What you are asked to do ▸
Search the data for the word "while". Reproduce every line where it is found.

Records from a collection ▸
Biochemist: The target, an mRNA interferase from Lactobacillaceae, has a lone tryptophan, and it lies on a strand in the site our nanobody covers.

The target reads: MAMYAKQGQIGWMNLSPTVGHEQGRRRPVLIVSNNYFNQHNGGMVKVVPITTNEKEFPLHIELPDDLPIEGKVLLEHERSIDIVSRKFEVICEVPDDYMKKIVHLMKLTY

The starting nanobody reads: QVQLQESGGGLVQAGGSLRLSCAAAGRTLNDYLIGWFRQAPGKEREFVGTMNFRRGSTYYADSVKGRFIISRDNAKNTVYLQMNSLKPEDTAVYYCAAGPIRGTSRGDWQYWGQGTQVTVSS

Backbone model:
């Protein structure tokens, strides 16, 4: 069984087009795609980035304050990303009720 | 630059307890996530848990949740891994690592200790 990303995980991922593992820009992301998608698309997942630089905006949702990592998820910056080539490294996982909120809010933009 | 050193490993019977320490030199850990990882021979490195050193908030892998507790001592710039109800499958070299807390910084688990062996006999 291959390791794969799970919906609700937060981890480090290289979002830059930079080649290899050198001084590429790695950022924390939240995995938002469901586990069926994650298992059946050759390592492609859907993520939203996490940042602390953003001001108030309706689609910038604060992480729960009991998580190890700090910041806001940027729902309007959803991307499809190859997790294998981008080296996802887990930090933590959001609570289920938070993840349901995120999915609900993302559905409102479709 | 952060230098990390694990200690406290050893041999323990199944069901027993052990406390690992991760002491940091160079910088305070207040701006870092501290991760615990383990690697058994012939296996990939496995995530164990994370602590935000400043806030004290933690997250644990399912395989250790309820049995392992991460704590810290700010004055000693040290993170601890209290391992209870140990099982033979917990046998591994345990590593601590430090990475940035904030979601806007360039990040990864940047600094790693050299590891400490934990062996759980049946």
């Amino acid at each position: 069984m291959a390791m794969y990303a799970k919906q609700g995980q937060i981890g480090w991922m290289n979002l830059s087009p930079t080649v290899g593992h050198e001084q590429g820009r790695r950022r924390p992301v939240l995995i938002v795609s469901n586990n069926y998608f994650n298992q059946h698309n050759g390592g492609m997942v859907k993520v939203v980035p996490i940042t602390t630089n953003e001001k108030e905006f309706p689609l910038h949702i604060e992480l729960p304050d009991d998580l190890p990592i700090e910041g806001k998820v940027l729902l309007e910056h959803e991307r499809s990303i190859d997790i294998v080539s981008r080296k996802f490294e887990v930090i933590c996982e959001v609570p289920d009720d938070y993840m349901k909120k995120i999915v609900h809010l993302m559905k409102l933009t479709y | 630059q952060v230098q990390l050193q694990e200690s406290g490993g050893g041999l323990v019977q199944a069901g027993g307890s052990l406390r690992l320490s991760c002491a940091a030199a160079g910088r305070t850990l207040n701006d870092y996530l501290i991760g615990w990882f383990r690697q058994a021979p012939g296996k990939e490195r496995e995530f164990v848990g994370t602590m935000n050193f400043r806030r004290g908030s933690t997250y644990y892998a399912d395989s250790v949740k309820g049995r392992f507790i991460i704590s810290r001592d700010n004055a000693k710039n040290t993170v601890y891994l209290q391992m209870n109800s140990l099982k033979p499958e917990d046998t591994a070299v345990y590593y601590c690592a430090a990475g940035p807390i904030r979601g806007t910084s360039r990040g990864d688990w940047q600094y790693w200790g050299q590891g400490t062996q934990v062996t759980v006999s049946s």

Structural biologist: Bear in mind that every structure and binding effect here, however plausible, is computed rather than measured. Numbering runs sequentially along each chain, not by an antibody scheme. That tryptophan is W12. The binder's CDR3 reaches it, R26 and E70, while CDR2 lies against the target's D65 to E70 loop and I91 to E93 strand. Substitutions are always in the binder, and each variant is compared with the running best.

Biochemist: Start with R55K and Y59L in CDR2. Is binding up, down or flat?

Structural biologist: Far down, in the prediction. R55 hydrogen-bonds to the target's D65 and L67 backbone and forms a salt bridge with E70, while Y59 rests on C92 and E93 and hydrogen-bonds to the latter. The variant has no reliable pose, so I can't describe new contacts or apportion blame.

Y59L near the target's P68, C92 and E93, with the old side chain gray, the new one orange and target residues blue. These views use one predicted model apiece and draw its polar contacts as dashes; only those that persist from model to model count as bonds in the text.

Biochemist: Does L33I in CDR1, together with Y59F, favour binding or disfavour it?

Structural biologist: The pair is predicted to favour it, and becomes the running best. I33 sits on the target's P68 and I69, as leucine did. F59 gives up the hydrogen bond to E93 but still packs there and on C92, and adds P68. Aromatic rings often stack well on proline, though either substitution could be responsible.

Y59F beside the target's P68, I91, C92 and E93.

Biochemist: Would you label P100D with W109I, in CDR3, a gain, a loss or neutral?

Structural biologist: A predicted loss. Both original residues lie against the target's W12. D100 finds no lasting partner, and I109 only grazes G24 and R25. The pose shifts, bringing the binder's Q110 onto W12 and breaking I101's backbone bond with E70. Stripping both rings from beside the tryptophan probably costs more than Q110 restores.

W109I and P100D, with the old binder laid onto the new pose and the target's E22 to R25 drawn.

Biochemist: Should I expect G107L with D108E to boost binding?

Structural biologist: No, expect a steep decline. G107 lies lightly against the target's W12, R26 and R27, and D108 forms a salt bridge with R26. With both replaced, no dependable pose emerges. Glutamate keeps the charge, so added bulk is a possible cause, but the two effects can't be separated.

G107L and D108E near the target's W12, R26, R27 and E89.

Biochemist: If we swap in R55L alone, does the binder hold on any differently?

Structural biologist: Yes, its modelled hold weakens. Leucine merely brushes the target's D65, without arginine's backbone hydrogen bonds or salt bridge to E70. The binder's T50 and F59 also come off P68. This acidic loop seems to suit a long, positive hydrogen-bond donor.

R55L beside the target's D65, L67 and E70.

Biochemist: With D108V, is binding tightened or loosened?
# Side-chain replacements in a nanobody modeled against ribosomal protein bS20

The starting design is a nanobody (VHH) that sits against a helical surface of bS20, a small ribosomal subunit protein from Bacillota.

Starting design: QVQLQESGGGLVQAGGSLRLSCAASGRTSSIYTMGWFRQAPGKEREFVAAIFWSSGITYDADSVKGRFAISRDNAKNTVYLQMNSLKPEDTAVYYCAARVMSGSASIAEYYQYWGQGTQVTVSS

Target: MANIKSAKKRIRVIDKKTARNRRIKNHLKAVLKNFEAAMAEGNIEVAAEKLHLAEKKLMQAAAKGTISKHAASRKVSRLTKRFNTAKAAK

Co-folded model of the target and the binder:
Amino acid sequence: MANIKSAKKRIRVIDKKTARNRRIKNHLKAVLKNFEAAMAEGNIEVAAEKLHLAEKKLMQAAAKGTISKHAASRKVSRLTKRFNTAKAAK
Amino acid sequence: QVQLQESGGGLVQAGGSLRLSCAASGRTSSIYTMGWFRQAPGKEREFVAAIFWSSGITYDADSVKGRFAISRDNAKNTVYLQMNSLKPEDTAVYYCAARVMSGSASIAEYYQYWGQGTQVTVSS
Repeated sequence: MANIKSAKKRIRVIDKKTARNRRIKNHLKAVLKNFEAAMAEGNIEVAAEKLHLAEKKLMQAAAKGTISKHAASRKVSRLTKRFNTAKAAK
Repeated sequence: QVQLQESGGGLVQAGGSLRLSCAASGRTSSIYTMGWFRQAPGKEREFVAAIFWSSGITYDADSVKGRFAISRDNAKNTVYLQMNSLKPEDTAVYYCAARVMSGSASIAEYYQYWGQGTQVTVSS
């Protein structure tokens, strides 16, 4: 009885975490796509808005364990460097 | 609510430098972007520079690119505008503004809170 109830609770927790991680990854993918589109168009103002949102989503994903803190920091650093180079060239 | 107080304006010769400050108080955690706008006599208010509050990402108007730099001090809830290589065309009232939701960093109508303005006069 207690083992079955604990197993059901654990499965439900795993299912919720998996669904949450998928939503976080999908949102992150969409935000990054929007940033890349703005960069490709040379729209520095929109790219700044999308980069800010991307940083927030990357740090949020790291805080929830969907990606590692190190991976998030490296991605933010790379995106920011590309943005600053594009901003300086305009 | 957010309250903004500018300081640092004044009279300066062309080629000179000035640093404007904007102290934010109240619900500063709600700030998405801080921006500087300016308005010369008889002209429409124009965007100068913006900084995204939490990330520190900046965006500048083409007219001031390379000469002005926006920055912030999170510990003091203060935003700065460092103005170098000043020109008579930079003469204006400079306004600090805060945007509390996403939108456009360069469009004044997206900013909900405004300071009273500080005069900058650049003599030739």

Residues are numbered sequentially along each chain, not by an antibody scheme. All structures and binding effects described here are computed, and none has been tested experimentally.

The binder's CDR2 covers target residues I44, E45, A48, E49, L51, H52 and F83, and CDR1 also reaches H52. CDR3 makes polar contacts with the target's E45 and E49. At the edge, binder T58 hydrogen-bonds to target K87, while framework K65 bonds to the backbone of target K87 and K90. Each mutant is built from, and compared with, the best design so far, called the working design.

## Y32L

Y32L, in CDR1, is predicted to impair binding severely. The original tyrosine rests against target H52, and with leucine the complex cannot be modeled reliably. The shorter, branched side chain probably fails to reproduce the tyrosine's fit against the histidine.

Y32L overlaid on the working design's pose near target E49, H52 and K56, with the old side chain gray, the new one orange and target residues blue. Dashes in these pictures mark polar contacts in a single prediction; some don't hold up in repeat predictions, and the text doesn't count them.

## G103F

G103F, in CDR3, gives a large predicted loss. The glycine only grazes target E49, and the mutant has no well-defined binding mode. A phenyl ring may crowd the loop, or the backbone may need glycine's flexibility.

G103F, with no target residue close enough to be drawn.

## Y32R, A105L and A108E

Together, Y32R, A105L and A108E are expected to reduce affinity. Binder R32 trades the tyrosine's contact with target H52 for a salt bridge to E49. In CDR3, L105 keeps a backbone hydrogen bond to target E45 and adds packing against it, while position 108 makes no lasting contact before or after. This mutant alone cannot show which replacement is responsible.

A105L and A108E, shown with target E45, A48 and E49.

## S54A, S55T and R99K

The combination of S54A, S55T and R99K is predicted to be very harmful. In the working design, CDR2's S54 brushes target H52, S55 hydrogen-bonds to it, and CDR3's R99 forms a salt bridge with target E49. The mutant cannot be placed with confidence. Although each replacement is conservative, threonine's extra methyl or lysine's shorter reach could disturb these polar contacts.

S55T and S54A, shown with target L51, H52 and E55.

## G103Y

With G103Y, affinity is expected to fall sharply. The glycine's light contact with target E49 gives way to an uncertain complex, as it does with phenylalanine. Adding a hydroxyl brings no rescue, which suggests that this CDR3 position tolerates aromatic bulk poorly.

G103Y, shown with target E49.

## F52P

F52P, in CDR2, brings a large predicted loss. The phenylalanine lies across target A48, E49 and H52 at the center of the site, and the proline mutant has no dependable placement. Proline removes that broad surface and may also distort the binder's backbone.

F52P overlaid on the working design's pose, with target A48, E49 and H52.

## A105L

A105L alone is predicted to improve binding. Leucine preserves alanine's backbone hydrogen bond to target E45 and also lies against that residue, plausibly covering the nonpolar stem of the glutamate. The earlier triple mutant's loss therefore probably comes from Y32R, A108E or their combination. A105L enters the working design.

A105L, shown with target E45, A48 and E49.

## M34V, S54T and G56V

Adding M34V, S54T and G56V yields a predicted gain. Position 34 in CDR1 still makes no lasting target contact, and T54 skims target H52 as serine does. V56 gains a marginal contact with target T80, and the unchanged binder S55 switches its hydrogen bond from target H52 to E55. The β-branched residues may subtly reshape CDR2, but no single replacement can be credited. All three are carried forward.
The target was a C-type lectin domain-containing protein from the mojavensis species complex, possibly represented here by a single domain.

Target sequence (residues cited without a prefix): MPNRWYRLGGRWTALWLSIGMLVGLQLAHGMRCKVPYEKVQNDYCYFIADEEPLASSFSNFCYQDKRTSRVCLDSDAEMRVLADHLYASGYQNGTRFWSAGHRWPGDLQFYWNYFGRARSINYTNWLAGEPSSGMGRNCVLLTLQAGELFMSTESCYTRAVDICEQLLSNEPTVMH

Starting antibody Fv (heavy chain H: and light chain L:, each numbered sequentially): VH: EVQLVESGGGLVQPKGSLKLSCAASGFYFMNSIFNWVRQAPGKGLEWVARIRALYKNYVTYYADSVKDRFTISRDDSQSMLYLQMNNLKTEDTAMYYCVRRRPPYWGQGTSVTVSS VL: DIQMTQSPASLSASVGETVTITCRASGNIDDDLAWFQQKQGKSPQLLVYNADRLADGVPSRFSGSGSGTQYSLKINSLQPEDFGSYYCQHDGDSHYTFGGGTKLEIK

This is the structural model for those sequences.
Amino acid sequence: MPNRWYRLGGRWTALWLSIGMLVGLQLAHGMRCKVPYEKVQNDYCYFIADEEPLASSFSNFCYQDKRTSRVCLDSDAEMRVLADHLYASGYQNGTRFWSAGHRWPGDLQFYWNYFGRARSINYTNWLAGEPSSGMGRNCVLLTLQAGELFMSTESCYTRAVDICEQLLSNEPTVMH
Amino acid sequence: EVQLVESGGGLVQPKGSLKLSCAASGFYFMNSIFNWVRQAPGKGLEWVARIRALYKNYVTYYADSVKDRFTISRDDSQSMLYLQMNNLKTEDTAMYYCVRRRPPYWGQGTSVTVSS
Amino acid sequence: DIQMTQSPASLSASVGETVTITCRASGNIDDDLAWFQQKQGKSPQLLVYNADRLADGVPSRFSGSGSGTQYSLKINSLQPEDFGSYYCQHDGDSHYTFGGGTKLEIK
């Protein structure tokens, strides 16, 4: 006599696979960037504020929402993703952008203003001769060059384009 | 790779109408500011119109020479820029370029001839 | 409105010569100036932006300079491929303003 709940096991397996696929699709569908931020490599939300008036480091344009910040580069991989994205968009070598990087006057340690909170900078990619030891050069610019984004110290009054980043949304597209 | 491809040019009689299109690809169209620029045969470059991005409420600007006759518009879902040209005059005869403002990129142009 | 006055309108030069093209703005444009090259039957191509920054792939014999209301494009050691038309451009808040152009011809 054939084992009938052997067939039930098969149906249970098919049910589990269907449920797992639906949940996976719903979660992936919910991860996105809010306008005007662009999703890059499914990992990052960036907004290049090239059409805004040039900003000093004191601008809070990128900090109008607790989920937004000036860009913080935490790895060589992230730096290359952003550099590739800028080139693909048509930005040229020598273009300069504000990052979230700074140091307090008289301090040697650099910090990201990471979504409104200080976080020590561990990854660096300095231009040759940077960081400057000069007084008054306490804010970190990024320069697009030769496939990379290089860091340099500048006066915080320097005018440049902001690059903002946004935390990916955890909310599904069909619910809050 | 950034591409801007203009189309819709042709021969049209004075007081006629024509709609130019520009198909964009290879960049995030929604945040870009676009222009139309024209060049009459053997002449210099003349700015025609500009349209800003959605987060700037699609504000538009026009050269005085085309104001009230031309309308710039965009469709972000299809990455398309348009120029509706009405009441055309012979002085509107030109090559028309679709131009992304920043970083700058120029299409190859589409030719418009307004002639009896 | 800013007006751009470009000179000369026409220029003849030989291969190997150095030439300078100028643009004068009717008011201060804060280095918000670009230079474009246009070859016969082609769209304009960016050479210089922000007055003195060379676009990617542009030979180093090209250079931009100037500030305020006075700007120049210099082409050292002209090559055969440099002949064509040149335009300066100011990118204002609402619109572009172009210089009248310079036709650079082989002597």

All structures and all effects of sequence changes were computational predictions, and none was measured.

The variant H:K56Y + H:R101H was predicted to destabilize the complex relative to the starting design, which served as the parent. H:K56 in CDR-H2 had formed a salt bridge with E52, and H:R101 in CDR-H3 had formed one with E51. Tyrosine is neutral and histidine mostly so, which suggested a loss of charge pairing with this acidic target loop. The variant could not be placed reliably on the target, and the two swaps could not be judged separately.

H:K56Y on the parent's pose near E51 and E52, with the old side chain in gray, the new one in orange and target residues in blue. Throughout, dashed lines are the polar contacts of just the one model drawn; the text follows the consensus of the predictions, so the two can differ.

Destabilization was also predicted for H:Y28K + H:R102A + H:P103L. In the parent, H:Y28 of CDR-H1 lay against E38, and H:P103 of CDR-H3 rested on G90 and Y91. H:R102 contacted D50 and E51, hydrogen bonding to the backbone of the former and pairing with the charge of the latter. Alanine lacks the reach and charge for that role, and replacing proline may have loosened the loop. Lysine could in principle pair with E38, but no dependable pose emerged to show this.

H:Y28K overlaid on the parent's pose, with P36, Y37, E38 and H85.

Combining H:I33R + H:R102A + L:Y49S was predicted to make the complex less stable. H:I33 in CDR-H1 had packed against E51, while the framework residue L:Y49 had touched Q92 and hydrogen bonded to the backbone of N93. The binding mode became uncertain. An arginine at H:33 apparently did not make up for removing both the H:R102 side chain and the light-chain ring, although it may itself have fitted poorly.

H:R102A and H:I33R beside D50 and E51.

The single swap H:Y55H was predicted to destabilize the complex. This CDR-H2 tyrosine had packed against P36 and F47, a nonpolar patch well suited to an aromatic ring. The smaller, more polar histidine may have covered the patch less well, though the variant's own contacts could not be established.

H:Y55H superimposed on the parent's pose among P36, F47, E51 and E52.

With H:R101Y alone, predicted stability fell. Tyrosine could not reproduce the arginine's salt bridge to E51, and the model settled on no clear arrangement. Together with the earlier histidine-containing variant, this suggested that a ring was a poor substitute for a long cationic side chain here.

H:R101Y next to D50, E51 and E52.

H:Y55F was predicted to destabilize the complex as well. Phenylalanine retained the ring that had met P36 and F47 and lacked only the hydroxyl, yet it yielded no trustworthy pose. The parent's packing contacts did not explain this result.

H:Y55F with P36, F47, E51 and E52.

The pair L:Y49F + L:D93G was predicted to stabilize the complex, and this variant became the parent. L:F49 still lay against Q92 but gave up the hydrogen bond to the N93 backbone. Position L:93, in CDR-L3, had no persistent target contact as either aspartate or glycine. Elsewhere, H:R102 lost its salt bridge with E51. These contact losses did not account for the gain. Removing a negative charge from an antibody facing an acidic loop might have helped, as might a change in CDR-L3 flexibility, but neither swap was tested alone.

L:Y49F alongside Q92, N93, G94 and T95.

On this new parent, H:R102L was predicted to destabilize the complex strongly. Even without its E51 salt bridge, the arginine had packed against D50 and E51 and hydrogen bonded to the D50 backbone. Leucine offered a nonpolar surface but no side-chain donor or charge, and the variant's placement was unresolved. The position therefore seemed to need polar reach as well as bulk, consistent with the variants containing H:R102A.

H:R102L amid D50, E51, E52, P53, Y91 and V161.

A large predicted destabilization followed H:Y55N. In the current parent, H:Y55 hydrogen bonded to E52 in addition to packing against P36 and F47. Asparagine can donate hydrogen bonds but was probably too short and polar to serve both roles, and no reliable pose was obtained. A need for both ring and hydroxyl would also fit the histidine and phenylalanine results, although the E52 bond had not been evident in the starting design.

Reply ▸
Structural biologist: Bear in mind that every structure and binding effect here, however plausible, is computed rather than measured. Numbering runs sequentially along each chain, not by an antibody scheme. That tryptophan is W12. The binder's CDR3 reaches it, R26 and E70, while CDR2 lies against the target's D65 to E70 loop and I91 to E93 strand. Substitutions are always in the binder, and each variant is compared with the running best.
Structural biologist: Far down, in the prediction. R55 hydrogen-bonds to the target's D65 and L67 backbone and forms a salt bridge with E70, while Y59 rests on C92 and E93 and hydrogen-bonds to the latter. The variant has no reliable pose, so I can't describe new contacts or apportion blame.
The binder's CDR2 covers target residues I44, E45, A48, E49, L51, H52 and F83, and CDR1 also reaches H52. CDR3 makes polar contacts with the target's E45 and E49. At the edge, binder T58 hydrogen-bonds to target K87, while framework K65 bonds to the backbone of target K87 and K90. Each mutant is built from, and compared with, the best design so far, called the working design.
Together, Y32R, A105L and A108E are expected to reduce affinity. Binder R32 trades the tyrosine's contact with target H52 for a salt bridge to E49. In CDR3, L105 keeps a backbone hydrogen bond to target E45 and adds packing against it, while position 108 makes no lasting contact before or after. This mutant alone cannot show which replacement is responsible.
Combining H:I33R + H:R102A + L:Y49S was predicted to make the complex less stable. H:I33 in CDR-H1 had packed against E51, while the framework residue L:Y49 had touched Q92 and hydrogen bonded to the backbone of N93. The binding mode became uncertain. An arginine at H:33 apparently did not make up for removing both the H:R102 side chain and the light-chain ring, although it may itself have fitted poorly.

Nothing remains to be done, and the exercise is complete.